NOTE: Figure 2 zooms in on North Philadelphia - with Center City directly at the bottom of the image. The tract encompassing Fetonville and sections of Juniata is highlighted, and its individual Economy metrics are displayed in the left panel.
Figure 3 illustrates the proportion of total businesses within a census tract that are owned by a person of color or a woman; a useful metric for measuring financial inclusion and shared prosperity across municipalities. Publicly available, fine-grained, and localized data about businesses owned by people of color is hard to find, so the MasterCard initiative is quite valuable. The data reveal some bright spots: for example, the highest concentrations of businesses owned by women and people of color are in parts of West Kensington, Glenwood, Fairhill, Nicetown-Tioga, and Germantown, far outstripping wealthier and whiter sections of Center City. In fact, Nicetown-Tioga scored a 94 for minority- and women-owned businesses in 2019, while Rittenhouse Square and Society Hill scored 17 and 29, respectively. Data like these can inform policy decisions, such as where to target investment in commercial corridors.

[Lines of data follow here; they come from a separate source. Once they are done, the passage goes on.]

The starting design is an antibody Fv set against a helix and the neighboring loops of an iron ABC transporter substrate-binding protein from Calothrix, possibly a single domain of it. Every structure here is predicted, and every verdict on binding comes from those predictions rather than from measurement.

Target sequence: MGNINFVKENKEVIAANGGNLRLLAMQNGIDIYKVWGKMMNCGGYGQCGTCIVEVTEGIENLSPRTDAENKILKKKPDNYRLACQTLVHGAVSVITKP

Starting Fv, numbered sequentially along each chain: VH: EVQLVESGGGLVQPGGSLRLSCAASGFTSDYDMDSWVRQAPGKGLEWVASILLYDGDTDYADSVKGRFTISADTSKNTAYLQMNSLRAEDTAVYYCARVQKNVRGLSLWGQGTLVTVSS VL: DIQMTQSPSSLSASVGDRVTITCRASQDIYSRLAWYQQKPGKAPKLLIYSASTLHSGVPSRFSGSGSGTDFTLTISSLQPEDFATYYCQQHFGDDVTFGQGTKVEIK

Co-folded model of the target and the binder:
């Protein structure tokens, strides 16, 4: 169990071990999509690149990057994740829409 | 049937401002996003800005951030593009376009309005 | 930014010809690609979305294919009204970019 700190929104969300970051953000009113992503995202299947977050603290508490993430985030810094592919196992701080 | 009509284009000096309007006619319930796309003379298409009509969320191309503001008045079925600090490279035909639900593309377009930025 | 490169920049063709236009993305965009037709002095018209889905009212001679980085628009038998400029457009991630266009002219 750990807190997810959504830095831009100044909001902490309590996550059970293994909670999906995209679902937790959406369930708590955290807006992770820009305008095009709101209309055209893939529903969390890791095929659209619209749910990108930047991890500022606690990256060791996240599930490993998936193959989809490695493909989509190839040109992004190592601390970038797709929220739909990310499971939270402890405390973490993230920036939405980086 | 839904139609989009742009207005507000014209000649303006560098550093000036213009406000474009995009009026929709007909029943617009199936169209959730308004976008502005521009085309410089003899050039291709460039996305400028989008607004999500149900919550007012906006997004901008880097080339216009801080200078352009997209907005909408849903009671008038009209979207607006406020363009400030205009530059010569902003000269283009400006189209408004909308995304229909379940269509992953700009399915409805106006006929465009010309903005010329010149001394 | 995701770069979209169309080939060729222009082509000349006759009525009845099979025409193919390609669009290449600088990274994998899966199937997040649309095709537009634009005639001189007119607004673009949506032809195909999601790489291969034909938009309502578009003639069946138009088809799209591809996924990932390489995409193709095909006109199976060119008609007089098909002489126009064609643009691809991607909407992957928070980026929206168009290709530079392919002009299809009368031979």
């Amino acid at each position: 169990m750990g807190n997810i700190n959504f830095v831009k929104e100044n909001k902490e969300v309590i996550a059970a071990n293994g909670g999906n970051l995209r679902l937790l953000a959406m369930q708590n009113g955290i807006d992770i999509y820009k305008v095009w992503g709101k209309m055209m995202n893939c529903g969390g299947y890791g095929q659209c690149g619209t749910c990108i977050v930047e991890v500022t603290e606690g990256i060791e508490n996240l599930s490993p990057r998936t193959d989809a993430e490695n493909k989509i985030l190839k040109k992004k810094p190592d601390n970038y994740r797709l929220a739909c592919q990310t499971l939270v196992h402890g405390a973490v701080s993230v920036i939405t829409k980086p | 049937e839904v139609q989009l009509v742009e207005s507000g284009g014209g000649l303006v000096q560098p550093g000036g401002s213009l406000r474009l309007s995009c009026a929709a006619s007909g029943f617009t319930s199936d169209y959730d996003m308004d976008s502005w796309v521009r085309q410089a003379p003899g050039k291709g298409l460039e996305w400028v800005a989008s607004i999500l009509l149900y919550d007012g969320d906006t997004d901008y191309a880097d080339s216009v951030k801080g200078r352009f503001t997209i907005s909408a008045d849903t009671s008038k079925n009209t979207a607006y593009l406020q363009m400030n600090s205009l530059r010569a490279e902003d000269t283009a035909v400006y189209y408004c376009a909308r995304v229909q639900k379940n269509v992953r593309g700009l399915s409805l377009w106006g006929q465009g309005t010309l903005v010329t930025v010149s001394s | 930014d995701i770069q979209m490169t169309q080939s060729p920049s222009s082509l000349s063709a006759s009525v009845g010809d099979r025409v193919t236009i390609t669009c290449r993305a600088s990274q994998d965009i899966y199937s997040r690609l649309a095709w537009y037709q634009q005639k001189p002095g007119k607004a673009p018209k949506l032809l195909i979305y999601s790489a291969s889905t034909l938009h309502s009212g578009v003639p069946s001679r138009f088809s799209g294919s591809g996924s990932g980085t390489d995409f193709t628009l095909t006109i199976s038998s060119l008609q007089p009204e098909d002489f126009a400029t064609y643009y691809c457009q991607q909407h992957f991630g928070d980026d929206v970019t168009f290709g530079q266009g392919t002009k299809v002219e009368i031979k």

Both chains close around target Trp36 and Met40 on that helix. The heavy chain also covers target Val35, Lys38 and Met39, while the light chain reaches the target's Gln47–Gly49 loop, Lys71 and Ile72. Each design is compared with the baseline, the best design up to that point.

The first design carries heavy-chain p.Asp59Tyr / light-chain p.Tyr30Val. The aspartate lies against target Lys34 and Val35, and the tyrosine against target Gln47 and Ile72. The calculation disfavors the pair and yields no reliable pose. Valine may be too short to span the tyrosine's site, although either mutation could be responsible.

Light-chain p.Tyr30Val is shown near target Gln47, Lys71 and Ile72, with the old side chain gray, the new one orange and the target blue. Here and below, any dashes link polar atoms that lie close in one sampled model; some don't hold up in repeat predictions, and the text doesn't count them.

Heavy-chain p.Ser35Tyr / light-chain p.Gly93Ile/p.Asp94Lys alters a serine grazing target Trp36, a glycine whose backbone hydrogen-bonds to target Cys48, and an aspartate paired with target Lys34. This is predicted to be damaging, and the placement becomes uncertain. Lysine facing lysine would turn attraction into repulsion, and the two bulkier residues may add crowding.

NOTE: Figure 3 zooms in on North Philadelphia - with Center City directly at the bottom of the image. The tract encompassing Nicetown-Tioga is highlighted, and its individual Economy metrics are displayed in the left panel.

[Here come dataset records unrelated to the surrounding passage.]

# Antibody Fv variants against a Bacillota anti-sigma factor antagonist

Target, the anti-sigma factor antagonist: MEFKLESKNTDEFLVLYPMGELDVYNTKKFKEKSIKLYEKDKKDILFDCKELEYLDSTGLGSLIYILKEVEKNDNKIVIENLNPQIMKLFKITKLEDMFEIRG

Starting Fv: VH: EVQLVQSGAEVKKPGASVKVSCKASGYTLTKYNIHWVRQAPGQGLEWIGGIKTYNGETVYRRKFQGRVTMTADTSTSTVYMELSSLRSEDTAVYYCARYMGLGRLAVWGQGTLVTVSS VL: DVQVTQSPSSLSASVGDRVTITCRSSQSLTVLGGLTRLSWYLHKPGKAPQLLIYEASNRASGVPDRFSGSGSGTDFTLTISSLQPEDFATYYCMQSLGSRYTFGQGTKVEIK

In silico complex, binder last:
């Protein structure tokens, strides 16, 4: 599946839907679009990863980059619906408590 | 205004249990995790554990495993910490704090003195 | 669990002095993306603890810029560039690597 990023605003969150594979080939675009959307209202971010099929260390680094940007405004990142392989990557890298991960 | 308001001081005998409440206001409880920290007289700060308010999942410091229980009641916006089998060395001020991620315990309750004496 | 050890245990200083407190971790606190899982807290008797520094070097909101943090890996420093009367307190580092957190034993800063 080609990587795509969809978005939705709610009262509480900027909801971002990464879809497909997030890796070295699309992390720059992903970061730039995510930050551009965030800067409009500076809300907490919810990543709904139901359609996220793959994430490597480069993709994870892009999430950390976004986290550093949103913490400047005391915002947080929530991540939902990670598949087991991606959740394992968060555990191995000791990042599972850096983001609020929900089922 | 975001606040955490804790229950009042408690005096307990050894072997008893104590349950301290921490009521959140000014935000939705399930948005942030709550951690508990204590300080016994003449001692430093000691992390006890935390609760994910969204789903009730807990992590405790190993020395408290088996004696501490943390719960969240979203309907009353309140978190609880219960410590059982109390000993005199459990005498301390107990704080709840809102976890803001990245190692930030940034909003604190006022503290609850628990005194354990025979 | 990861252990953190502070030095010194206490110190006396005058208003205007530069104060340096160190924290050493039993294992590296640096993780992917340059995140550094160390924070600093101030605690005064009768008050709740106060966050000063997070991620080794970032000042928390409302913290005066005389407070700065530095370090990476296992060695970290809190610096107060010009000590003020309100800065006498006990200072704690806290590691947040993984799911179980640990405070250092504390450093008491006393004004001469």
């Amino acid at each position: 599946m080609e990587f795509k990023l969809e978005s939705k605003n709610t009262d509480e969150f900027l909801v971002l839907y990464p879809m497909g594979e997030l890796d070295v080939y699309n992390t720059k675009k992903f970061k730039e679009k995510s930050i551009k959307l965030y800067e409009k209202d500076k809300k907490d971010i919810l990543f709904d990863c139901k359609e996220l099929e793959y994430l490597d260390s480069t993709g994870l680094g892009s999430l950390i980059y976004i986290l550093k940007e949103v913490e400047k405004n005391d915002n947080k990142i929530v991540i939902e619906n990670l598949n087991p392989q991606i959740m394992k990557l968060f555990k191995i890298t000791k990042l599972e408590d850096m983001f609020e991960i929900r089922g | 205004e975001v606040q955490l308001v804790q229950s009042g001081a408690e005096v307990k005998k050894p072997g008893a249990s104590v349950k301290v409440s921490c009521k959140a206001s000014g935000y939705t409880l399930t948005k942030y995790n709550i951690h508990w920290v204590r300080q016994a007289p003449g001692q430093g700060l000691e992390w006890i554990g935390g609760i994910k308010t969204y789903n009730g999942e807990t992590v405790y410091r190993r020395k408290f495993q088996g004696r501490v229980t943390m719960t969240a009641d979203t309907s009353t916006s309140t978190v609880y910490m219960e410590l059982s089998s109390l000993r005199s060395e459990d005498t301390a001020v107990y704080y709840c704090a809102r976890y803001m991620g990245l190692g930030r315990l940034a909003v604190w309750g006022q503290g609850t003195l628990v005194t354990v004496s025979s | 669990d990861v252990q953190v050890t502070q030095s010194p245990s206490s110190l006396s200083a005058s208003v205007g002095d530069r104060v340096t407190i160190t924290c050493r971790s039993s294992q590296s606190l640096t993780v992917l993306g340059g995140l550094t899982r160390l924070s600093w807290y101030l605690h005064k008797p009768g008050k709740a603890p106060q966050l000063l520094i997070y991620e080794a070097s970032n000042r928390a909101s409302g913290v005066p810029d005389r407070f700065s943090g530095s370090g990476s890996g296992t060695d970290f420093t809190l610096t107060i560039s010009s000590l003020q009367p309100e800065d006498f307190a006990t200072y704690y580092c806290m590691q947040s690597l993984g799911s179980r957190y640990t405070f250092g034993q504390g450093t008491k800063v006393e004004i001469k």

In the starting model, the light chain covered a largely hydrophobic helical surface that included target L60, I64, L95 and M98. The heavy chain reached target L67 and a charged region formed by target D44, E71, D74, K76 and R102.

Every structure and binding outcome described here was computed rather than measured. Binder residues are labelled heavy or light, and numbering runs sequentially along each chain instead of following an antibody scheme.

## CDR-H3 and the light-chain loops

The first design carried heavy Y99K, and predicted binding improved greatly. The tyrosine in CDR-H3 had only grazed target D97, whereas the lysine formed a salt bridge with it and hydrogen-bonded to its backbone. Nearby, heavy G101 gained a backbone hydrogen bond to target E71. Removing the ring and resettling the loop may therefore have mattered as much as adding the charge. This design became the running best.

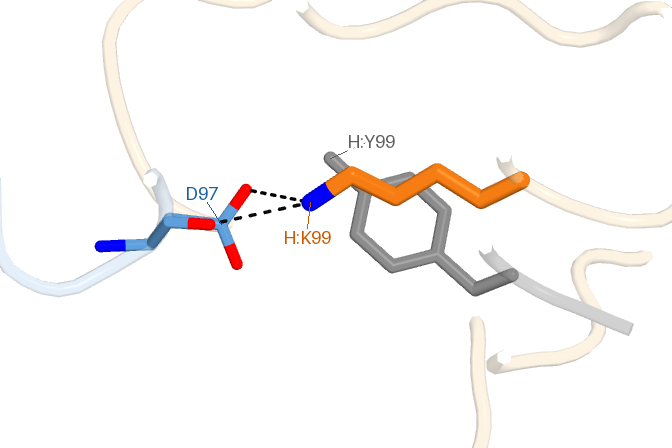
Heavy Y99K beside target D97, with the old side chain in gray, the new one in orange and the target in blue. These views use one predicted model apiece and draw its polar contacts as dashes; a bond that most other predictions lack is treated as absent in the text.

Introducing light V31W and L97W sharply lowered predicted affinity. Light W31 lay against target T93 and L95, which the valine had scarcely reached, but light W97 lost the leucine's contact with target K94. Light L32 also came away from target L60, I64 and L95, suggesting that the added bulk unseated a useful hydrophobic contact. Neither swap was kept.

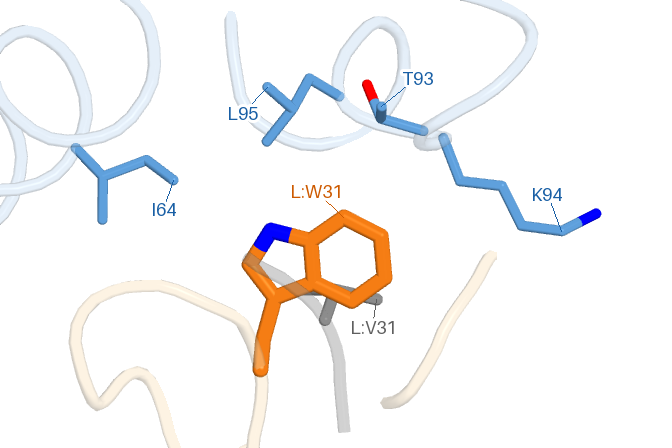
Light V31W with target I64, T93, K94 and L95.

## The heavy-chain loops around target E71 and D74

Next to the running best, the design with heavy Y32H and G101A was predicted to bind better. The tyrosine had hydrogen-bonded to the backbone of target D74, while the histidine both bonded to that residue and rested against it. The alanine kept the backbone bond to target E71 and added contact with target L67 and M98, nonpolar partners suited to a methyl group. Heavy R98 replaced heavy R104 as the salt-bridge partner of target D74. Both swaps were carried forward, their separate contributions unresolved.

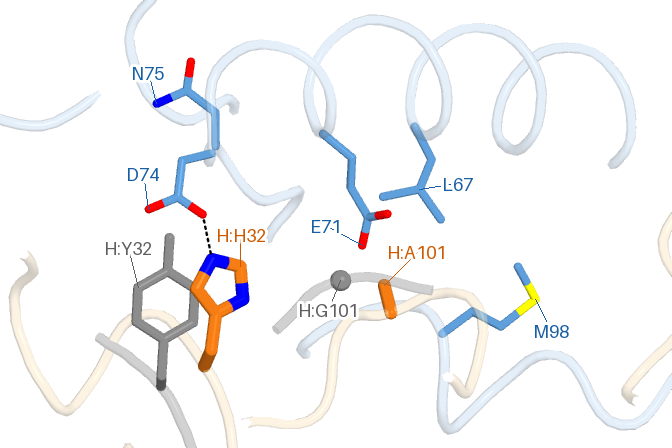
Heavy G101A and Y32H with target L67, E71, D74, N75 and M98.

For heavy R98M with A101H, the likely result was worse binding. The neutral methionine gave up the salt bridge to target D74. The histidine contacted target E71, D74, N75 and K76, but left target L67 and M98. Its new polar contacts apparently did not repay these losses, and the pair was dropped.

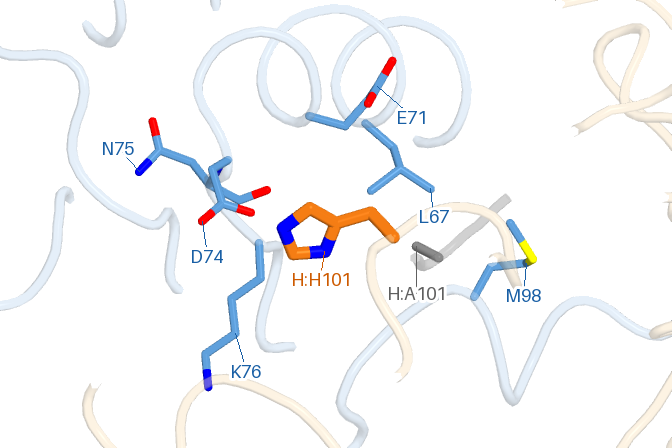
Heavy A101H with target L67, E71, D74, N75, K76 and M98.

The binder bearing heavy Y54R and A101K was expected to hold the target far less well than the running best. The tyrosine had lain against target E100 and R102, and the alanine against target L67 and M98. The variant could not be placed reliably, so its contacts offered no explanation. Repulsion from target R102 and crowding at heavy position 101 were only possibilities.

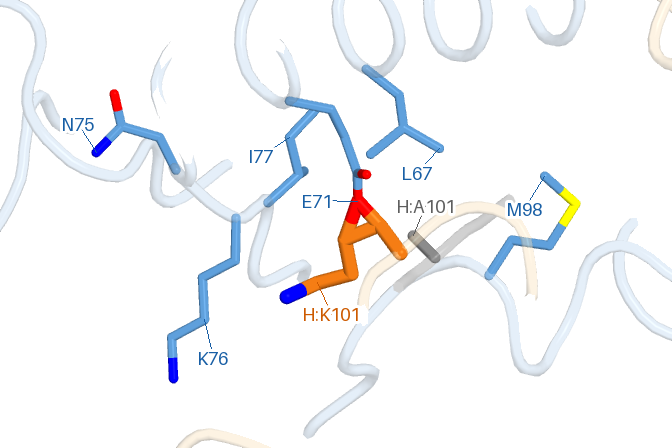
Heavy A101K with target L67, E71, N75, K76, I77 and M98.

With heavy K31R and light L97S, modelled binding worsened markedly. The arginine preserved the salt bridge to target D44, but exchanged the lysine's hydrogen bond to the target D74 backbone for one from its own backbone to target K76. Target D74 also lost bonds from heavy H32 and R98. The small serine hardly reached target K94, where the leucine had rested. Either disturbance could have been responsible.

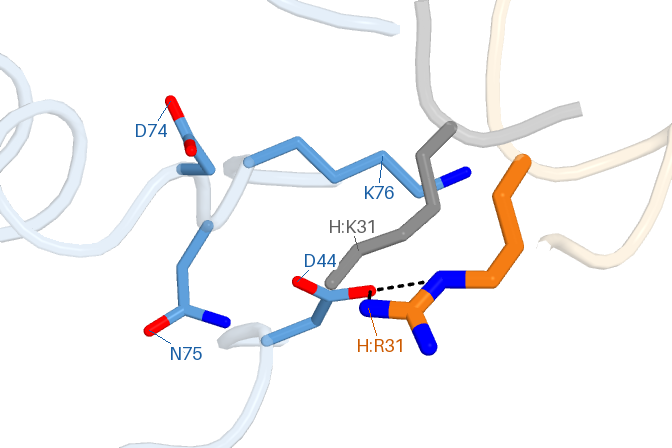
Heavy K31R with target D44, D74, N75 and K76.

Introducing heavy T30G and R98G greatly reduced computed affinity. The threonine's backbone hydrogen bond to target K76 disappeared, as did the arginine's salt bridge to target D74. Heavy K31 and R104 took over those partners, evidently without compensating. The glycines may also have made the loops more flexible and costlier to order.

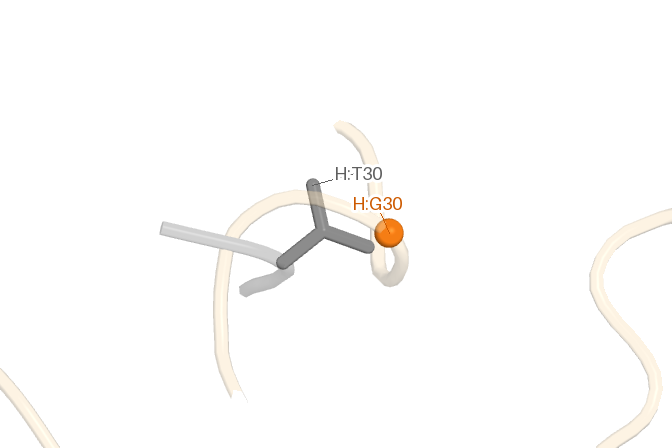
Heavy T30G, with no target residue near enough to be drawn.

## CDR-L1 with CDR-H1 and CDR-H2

Metrics of inclusive growth and shared economic prosperity will be vital assets for further understanding both the need for and impact of ongoing economic development initiatives. In addition to our work with PolicyHub, the Economy League looks forward to digging deeper with these data to identify areas in need of more targeted workforce development practices, more business investment from local anchor institutions, and new innovative ideas to address continuing disparities.